The new "n per 25000 at 1e12" column gives you an approximately number of n to test per 25000 if you sieve to 1e12. For the conjectures in this list, most need to be sieved to at least 1e11 and many of the ones with a higher search limit need to be sieved to 1e13 or higher. The actual number of tests will vary by +/- 10% of this value. As more conjectures are pushed to n=100K, then I could bump that to 1e13 instead of 1e12, but I think that 1e12 is sufficient for now.

For example, compare S676 (diff 9424, n 653) to S257 (diff 19056, n 656). If you take a range of 25000 n for each conjecture, expect to do the same number of tests, but also expect it to take twice as long to test that range for S257 as it would for S676.
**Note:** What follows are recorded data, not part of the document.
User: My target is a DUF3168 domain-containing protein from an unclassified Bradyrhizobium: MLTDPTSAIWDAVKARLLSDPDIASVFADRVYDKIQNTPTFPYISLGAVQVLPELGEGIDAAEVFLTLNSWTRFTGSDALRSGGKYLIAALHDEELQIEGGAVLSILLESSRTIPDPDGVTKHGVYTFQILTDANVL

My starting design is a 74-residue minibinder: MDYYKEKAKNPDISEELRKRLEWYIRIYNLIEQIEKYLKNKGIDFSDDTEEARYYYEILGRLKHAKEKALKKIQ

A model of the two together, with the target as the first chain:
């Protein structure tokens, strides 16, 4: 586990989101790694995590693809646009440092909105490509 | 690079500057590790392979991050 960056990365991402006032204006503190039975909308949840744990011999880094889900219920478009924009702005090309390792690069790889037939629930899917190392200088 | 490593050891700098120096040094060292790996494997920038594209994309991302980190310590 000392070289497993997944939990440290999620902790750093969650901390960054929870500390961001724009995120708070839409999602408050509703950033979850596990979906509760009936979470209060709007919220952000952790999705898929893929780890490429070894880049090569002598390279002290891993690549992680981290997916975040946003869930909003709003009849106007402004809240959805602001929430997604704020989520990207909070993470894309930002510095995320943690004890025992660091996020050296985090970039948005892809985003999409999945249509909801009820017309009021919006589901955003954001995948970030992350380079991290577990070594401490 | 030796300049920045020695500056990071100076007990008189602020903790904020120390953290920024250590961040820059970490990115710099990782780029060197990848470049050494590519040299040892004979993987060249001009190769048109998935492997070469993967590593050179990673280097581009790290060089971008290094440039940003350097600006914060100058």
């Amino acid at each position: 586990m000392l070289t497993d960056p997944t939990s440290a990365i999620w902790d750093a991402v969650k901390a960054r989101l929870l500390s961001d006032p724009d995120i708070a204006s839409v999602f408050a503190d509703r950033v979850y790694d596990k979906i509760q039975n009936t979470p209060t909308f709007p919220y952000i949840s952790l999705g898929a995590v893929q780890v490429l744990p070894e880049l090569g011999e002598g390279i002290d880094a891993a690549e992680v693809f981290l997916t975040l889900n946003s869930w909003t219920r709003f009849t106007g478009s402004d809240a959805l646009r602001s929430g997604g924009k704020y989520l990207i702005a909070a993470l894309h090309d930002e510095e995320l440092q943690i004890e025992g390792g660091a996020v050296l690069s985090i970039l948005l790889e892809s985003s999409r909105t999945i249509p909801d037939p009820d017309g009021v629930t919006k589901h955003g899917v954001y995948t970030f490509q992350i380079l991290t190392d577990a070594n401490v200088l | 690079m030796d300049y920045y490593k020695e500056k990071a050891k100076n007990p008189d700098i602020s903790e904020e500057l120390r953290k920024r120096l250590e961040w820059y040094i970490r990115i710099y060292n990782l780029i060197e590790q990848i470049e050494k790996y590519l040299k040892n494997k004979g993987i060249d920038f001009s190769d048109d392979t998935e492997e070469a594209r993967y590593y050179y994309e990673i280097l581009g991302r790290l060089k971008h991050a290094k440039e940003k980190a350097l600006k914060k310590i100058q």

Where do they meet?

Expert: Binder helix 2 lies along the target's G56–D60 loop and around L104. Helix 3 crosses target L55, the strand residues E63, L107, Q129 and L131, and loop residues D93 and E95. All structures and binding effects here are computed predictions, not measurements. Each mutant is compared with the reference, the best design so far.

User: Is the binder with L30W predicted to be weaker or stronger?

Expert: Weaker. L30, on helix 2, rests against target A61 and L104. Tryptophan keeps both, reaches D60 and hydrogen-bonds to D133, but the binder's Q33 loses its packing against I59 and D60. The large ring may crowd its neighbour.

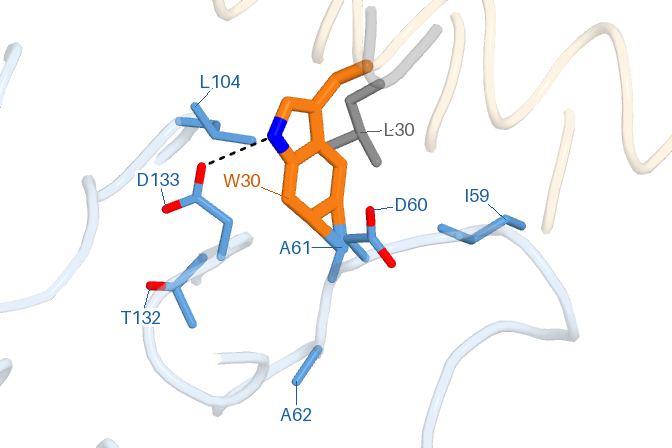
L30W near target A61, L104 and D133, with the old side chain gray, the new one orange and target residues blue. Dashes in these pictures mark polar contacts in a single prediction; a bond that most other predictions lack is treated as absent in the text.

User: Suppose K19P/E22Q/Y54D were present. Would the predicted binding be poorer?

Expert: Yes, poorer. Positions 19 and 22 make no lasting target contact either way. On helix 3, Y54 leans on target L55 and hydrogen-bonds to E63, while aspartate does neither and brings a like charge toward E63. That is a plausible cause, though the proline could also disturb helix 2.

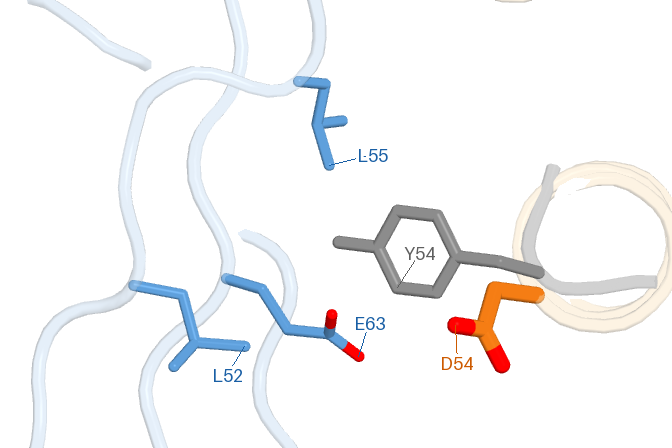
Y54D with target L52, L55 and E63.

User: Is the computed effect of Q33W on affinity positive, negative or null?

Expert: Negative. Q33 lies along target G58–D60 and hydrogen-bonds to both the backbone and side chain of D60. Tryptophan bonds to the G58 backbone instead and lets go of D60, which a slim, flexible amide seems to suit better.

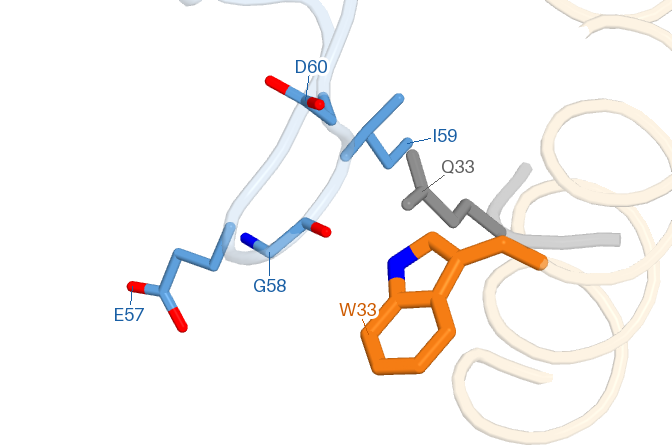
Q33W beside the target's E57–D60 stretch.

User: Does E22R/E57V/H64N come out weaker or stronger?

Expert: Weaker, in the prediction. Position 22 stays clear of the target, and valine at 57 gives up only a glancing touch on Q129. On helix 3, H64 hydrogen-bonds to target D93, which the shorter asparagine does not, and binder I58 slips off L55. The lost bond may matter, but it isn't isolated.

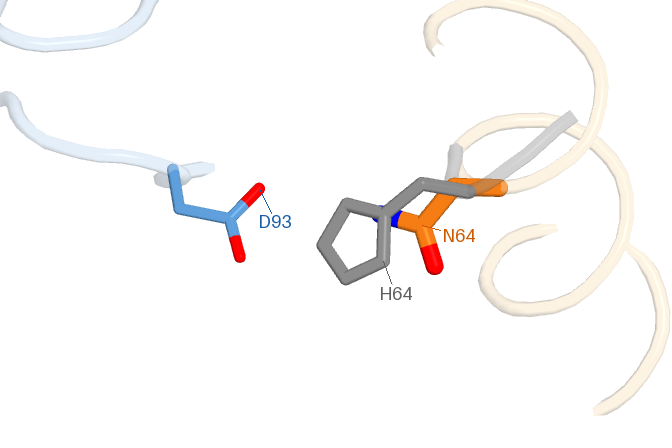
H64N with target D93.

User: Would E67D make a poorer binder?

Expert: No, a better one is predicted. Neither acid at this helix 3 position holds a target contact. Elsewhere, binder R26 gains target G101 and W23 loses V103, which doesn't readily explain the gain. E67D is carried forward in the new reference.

Or you can look at it this way, compare R72 (diff 20808, n 471) to R187 (diff 19509, n 4724). If you take a range of 25000 n for each conjecture, expect each range to take the same amount of time even though you would do 10x as many tests for R187 than what you would do for R72.

I have not updated the vstats.zip file to reflect this change.

[QUOTE=rogue;289457]
For example, compare S676 (diff 9424, n 653) to S257 (diff 19056, n 656). If you take a range of 25000 n for each conjecture, expect to do the same number of tests, but also expect it to take twice as long to test that range for S257 as it would for S676.
[/QUOTE]
Don't forget to state that S676 has been tested up to 150k and 257 up to 250k.
so, difficulty increase, when n rise and diff drop when a prime is found?

[QUOTE=firejuggler;289458]Don't forget to state that S676 has been tested up to 150k and 257 up to 250k.
so, difficulty increase, when n rise and diff drop when a prime is found?[/QUOTE]

My numbers were based upon the stats I generated last week.

The values in the last two columns will increase until a prime is found. They will decrease, but then rise again as n is increased and no prime is found.